I'm not sure of the advantage of using a profile control on this part, but even if a dimension is basic, it can still be a size dimension (and thus can define a feature of size). Ref. ASME Y14.5-1994, 1.3.17 (Feature of size definition) and Para 6.5 (Basic size dimension/profile control).

 

[Belanger]

So now the FOS question comes down to which standard you're using; the current standard added the requirement that it be directly toleranced.

John-Paul Belanger
Certified Sr. GD&T Professional
Geometric Learning Systems

http://www.gdtseminars.com

 

[pmarc]

bxbzq,
So are you saying that if the dimension in my example was specified as .500+/-.010 everything would be nice and clear? Or since the dimension in OP's picture is specified just as a stand-alone .500 everything is nice and clear?

As for profile tolerance application and dim .500 being basic -- this is totally different story. Look at fig. 4-33 in Y14.5-2009. The basic height in OP's case could be assigned as datum feature, just as in 4-33, and the datum would always be a center plane. In addition there would have to be two profile callouts (or one with two leaders) without any datum references applied to both surfaces of the height. And now different scenarios could take place depending on how datum feature A was referenced in positional FCF for the hole in the center:
- A without any modifier - datum center plane simulated at RMB. (So, in fact, this would be more or less equal to case A in OP's question);
- A followed by (M) modifier - datum center plane derived from height's MMB;
- A followed by (L) modifier - datum center plane derived from height's LMB;
- A followed by [BSC] modifier - datum center plane derived from basic .500 height;
- A followed by [VALUE] modifier - datum center plane derived from VALUE height.

 

[KENAT]

Greenimi stated at 22 Apr 13 15:19 what version they were using -1994.

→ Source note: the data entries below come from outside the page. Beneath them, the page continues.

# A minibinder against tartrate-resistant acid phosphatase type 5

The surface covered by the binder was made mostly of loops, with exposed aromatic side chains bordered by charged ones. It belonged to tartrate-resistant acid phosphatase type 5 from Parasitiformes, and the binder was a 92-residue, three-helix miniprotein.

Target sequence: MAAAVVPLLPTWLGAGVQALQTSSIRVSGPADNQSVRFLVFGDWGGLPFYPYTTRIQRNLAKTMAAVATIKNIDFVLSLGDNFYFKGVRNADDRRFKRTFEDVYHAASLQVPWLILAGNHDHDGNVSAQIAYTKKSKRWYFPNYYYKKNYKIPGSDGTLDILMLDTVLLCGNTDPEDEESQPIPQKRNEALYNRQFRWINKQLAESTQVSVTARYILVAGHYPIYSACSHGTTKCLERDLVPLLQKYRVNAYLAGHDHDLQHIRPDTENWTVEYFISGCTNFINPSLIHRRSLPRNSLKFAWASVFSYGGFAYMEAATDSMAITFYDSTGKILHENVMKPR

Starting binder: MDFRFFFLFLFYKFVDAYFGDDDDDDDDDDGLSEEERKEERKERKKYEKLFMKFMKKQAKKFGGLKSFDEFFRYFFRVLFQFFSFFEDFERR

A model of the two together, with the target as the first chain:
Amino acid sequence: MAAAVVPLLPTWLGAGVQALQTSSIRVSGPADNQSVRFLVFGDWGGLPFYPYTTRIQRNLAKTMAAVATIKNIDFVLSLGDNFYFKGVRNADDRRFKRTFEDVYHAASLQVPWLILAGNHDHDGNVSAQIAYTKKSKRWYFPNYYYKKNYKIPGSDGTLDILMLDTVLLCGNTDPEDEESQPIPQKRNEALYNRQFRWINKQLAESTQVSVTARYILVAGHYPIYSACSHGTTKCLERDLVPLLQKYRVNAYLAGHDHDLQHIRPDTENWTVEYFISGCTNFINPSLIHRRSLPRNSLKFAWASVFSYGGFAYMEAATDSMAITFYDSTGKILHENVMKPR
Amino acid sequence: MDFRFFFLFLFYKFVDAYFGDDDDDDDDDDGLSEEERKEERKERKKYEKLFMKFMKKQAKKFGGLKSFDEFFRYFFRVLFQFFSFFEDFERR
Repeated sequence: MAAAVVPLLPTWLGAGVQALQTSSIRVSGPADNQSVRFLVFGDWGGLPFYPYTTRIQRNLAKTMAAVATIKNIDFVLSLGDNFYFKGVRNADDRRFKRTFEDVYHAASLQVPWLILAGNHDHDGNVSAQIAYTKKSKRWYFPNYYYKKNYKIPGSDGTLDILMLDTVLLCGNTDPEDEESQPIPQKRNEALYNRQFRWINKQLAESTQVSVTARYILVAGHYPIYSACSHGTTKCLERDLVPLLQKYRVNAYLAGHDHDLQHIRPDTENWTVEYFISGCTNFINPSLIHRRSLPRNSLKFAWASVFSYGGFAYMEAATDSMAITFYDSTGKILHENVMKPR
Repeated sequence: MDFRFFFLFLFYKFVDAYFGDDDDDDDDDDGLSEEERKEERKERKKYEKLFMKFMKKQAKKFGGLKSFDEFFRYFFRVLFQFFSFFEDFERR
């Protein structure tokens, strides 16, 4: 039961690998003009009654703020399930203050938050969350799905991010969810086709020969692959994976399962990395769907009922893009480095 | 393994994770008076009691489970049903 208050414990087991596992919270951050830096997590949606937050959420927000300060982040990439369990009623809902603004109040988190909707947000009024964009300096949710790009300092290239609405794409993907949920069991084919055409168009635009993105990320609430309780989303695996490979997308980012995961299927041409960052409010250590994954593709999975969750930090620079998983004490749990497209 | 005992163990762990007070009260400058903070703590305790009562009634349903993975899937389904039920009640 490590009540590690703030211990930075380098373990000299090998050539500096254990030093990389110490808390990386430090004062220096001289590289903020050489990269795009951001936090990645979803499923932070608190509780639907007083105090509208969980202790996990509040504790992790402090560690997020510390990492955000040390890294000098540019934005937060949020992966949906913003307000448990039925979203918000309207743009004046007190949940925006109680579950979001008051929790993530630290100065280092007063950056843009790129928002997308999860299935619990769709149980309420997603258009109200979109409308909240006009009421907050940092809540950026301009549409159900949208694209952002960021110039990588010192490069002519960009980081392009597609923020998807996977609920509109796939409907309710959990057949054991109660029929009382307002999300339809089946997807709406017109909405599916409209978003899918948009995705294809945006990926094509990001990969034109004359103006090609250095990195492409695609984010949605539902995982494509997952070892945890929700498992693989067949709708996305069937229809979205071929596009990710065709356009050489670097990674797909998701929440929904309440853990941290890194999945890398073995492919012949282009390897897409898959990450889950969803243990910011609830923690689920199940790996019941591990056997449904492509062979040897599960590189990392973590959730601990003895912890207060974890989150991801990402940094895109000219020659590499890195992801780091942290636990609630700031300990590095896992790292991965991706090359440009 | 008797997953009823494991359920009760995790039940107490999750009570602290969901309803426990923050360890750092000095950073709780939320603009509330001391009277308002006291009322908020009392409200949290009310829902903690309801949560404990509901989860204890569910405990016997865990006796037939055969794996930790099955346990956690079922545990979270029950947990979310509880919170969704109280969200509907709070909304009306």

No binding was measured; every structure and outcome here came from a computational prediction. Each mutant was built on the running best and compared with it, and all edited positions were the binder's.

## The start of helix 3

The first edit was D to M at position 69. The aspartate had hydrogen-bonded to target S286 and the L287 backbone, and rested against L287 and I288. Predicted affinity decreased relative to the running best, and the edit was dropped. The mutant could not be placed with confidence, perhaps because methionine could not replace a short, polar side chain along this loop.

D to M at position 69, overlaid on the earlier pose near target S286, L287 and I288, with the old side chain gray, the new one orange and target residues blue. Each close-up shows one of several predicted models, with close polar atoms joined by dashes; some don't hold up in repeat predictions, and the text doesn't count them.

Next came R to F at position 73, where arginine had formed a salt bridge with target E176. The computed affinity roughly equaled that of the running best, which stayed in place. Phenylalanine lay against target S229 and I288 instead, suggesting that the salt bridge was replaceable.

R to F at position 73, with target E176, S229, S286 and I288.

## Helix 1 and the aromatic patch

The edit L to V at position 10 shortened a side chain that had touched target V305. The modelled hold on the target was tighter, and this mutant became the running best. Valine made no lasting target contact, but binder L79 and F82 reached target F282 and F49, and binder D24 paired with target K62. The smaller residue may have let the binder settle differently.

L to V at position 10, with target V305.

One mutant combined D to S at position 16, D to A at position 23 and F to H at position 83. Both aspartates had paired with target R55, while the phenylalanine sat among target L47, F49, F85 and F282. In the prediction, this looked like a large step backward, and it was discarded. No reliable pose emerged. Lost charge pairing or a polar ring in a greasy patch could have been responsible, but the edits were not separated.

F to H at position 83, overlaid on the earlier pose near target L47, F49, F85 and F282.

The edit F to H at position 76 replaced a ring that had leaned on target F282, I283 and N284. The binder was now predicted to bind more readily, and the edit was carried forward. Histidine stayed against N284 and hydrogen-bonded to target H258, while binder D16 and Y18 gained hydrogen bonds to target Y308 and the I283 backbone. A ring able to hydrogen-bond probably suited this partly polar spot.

Posting guidelines faq731-376

http://eng-tips.com/market.cfm?

(probably not aimed specifically at you)
What is Engineering anyway: faq1088-1484​

 

[bxbzq]

pmarc,

No, I'm saying if .500 basic and reference B-C in FCF, it is clear the simulator B and C would be spaced .500 apart. Para 4.5.2 backs me up.

In your exercise, however, it is not clear how the datum feature simulator B and C would behave. Because the distance between surface B and C is not basic dimension. Would you agree?

To go on my question, as J-P pointed out, if the height is not FOS, why does the datum of B-C have to be the center plane?

 

[pmarc]

Yes, I would agree. And this was exactly my point. Without having basic orientational and/or locational relationship between B & C defined on the print one can not say that the simulators are spaced basic .500 apart. Moreover, one can not even say that the simulators are parallel to each other.

As for your question, I was attempting to say that if the HEIGHT was assigned as a single datum feature, like in fig. 4-33, and not surfaces B and C separately, there could be a couple of extra possibilities fully compliant with the standard.
I do not see however any value of having B & C specified as datum features separately, even with basic relationship defined between them.